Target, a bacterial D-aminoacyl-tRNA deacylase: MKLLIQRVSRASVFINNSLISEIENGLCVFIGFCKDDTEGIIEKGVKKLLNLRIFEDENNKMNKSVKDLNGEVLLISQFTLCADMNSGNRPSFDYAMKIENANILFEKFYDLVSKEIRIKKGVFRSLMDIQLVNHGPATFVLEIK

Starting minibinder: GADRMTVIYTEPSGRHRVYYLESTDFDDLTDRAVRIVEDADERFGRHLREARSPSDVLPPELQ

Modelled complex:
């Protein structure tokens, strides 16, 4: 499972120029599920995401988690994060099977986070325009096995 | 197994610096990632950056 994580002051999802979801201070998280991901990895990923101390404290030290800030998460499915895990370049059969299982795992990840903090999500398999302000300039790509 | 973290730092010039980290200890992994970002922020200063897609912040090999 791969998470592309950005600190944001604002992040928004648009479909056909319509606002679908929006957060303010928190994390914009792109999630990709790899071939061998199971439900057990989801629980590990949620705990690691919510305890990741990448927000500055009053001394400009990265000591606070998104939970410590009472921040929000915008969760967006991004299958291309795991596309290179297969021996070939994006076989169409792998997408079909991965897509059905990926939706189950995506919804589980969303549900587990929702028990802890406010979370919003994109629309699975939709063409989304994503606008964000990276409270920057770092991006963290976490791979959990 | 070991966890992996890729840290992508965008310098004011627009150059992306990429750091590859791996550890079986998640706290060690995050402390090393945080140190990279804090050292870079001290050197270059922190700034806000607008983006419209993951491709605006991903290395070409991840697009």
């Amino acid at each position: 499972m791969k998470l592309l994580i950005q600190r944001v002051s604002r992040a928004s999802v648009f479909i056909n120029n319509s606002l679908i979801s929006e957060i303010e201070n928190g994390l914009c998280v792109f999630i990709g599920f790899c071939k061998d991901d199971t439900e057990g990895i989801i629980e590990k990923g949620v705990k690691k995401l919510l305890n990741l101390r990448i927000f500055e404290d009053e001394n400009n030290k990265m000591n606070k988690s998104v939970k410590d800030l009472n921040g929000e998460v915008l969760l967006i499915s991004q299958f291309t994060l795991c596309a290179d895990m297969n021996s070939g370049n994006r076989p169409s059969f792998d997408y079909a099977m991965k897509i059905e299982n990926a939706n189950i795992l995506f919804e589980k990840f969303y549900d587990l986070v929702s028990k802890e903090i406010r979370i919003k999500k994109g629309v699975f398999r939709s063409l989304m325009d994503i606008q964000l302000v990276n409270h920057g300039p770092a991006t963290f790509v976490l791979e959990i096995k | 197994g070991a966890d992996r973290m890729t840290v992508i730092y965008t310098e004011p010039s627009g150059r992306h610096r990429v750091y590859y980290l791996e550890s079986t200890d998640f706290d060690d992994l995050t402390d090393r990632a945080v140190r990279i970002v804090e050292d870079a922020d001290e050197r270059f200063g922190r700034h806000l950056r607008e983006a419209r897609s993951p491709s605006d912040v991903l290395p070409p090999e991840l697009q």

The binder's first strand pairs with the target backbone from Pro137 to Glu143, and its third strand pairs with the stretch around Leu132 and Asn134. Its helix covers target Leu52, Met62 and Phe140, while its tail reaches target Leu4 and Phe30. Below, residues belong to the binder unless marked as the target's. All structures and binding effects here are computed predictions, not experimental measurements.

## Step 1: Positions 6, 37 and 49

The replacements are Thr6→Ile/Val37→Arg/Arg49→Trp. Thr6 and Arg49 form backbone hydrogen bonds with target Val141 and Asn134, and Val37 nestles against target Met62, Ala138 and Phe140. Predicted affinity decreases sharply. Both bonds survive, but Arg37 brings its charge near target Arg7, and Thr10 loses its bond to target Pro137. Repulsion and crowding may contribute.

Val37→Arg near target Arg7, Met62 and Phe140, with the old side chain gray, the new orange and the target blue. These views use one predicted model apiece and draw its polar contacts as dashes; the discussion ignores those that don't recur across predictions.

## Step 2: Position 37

◆ WORK INSTRUCTIONS ◆
In this exercise, repeat the entries above verbatim.

◆ WRITTEN ANSWER ◆
Target, a bacterial D-aminoacyl-tRNA deacylase: MKLLIQRVSRASVFINNSLISEIENGLCVFIGFCKDDTEGIIEKGVKKLLNLRIFEDENNKMNKSVKDLNGEVLLISQFTLCADMNSGNRPSFDYAMKIENANILFEKFYDLVSKEIRIKKGVFRSLMDIQLVNHGPATFVLEIK

Starting minibinder: GADRMTVIYTEPSGRHRVYYLESTDFDDLTDRAVRIVEDADERFGRHLREARSPSDVLPPELQ

Modelled complex:
């Protein structure tokens, strides 16, 4: 499972120029599920995401988690994060099977986070325009096995 | 197994610096990632950056 994580002051999802979801201070998280991901990895990923101390404290030290800030998460499915895990370049059969299982795992990840903090999500398999302000300039790509 | 973290730092010039980290200890992994970002922020200063897609912040090999 791969998470592309950005600190944001604002992040928004648009479909056909319509606002679908929006957060303010928190994390914009792109999630990709790899071939061998199971439900057990989801629980590990949620705990690691919510305890990741990448927000500055009053001394400009990265000591606070998104939970410590009472921040929000915008969760967006991004299958291309795991596309290179297969021996070939994006076989169409792998997408079909991965897509059905990926939706189950995506919804589980969303549900587990929702028990802890406010979370919003994109629309699975939709063409989304994503606008964000990276409270920057770092991006963290976490791979959990 | 070991966890992996890729840290992508965008310098004011627009150059992306990429750091590859791996550890079986998640706290060690995050402390090393945080140190990279804090050292870079001290050197270059922190700034806000607008983006419209993951491709605006991903290395070409991840697009």
């Amino acid at each position: 499972m791969k998470l592309l994580i950005q600190r944001v002051s604002r992040a928004s999802v648009f479909i056909n120029n319509s606002l679908i979801s929006e957060i303010e201070n928190g994390l914009c998280v792109f999630i990709g599920f790899c071939k061998d991901d199971t439900e057990g990895i989801i629980e590990k990923g949620v705990k690691k995401l919510l305890n990741l101390r990448i927000f500055e404290d009053e001394n400009n030290k990265m000591n606070k988690s998104v939970k410590d800030l009472n921040g929000e998460v915008l969760l967006i499915s991004q299958f291309t994060l795991c596309a290179d895990m297969n021996s070939g370049n994006r076989p169409s059969f792998d997408y079909a099977m991965k897509i059905e299982n990926a939706n189950i795992l995506f919804e589980k990840f969303y549900d587990l986070v929702s028990k802890e903090i406010r979370i919003k999500k994109g629309v699975f398999r939709s063409l989304m325009d994503i606008q964000l302000v990276n409270h920057g300039p770092a991006t963290f790509v976490l791979e959990i096995k | 197994g070991a966890d992996r973290m890729t840290v992508i730092y965008t310098e004011p010039s627009g150059r992306h610096r990429v750091y590859y980290l791996e550890s079986t200890d998640f706290d060690d992994l995050t402390d090393r990632a945080v140190r990279i970002v804090e050292d870079a922020d001290e050197r270059f200063g922190r700034h806000l950056r607008e983006a419209r897609s993951p491709s605006d912040v991903l290395p070409p090999e991840l697009q």

The binder's first strand pairs with the target backbone from Pro137 to Glu143, and its third strand pairs with the stretch around Leu132 and Asn134. Its helix covers target Leu52, Met62 and Phe140, while its tail reaches target Leu4 and Phe30. Below, residues belong to the binder unless marked as the target's. All structures and binding effects here are computed predictions, not experimental measurements.

## Step 1: Positions 6, 37 and 49

The replacements are Thr6→Ile/Val37→Arg/Arg49→Trp. Thr6 and Arg49 form backbone hydrogen bonds with target Val141 and Asn134, and Val37 nestles against target Met62, Ala138 and Phe140. Predicted affinity decreases sharply. Both bonds survive, but Arg37 brings its charge near target Arg7, and Thr10 loses its bond to target Pro137. Repulsion and crowding may contribute.

Val37→Arg near target Arg7, Met62 and Phe140, with the old side chain gray, the new orange and the target blue. These views use one predicted model apiece and draw its polar contacts as dashes; the discussion ignores those that don't recur across predictions.

## Step 2: Position 37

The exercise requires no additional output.